* **YOUR OBJECTIVE**
Output exactly the lines below, starting with the line that has "Leucine 18 to tyrosine, overlaid" and going on through the line that has "Now take arginine", both included, and no other lines.

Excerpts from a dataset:
───

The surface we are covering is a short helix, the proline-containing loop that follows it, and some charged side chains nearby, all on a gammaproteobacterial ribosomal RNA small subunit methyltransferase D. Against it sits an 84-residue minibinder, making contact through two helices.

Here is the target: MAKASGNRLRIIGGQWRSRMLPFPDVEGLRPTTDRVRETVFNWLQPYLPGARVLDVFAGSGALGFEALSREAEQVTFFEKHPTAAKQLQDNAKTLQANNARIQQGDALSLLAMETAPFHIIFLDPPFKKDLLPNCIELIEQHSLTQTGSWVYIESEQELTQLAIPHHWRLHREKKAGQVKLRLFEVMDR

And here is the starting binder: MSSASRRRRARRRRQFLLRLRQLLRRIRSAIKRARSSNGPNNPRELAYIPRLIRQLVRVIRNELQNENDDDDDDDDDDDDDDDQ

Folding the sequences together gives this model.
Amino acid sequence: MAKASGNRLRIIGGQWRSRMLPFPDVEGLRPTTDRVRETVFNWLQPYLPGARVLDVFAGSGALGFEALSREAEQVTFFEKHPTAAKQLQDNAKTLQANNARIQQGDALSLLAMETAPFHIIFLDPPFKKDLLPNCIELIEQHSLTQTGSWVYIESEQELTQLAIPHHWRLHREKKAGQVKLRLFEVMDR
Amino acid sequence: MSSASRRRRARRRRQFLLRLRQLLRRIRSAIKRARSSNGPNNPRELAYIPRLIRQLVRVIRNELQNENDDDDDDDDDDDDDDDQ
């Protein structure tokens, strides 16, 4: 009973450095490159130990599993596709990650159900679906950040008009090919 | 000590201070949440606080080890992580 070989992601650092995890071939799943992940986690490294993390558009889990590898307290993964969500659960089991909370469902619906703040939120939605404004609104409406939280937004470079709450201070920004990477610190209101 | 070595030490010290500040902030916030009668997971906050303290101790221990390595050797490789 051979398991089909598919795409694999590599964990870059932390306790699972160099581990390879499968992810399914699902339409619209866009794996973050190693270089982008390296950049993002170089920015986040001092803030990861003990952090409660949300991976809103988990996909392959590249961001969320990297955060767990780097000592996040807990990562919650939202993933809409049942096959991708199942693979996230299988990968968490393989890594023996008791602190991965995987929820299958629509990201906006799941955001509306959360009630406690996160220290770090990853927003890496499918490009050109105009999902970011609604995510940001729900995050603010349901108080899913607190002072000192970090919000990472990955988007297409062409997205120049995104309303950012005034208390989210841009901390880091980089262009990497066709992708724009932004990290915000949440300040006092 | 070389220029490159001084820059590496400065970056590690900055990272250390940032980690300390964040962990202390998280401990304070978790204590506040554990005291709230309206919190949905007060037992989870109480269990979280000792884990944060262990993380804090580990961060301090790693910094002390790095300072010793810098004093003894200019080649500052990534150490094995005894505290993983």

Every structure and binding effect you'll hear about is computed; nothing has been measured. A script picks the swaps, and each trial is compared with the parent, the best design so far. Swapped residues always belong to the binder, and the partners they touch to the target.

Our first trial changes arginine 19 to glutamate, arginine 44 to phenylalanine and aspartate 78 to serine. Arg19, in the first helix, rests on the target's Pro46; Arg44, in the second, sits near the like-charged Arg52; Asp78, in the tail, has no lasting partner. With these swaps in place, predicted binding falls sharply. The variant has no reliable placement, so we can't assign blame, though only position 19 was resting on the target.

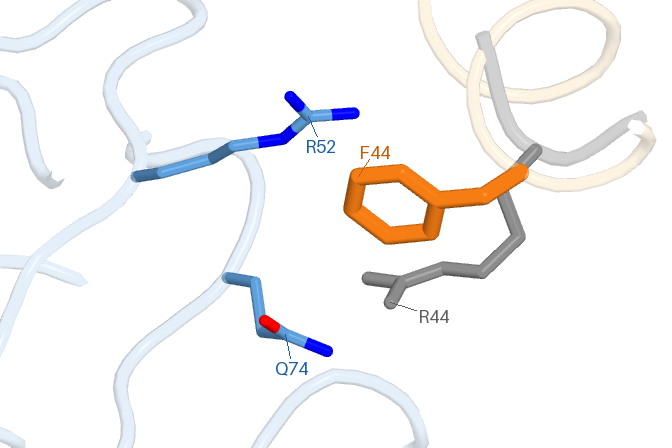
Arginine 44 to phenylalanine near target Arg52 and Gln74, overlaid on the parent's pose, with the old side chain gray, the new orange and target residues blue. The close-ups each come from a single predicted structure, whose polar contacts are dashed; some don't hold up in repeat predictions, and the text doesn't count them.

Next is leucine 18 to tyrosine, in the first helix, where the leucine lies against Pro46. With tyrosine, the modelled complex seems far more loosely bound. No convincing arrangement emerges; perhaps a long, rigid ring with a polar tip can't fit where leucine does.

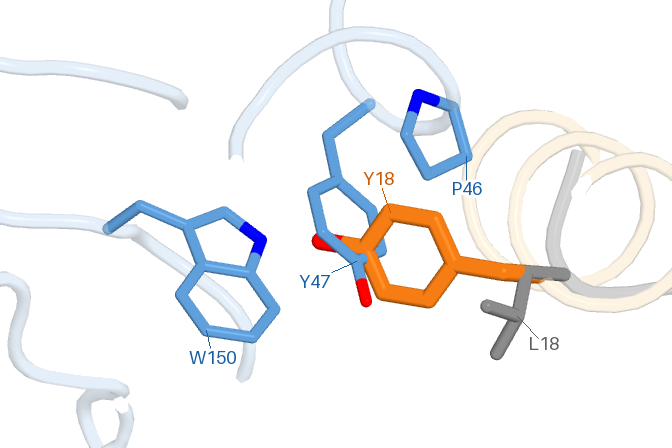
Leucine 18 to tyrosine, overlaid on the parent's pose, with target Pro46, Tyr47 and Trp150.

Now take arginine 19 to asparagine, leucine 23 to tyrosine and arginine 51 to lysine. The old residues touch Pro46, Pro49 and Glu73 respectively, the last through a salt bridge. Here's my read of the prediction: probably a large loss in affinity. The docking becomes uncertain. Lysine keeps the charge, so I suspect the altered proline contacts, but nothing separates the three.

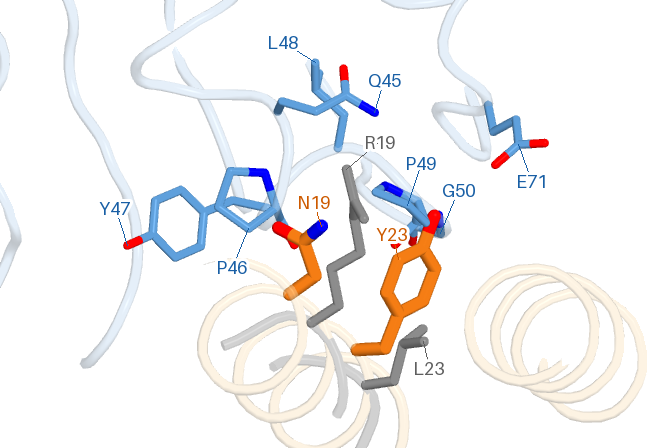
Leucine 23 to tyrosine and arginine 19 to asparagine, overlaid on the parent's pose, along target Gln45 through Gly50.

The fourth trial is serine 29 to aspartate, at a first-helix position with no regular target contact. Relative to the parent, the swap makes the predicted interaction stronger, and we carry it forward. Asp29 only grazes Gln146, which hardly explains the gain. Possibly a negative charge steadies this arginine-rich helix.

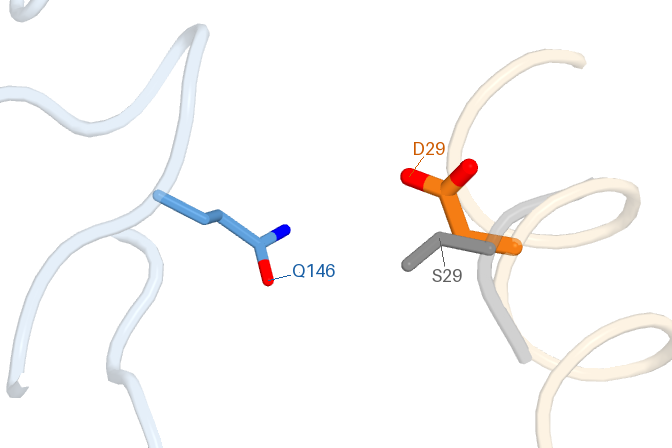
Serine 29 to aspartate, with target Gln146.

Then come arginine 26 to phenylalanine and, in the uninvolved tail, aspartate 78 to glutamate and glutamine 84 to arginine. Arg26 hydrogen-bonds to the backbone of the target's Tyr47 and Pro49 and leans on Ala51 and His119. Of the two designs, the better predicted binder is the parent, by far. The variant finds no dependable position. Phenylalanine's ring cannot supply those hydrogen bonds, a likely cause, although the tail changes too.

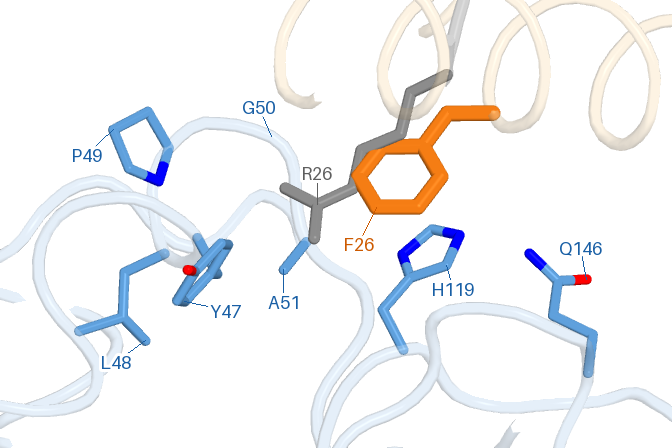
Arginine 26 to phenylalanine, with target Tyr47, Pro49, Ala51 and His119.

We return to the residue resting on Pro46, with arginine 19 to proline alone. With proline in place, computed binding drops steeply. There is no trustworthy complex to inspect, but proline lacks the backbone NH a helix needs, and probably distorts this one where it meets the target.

───

* **SOLUTION TO THIS EXERCISE**
Leucine 18 to tyrosine, overlaid on the parent's pose, with target Pro46, Tyr47 and Trp150.

Now take arginine 19 to asparagine, leucine 23 to tyrosine and arginine 51 to lysine. The old residues touch Pro46, Pro49 and Glu73 respectively, the last through a salt bridge. Here's my read of the prediction: probably a large loss in affinity. The docking becomes uncertain. Lysine keeps the charge, so I suspect the altered proline contacts, but nothing separates the three.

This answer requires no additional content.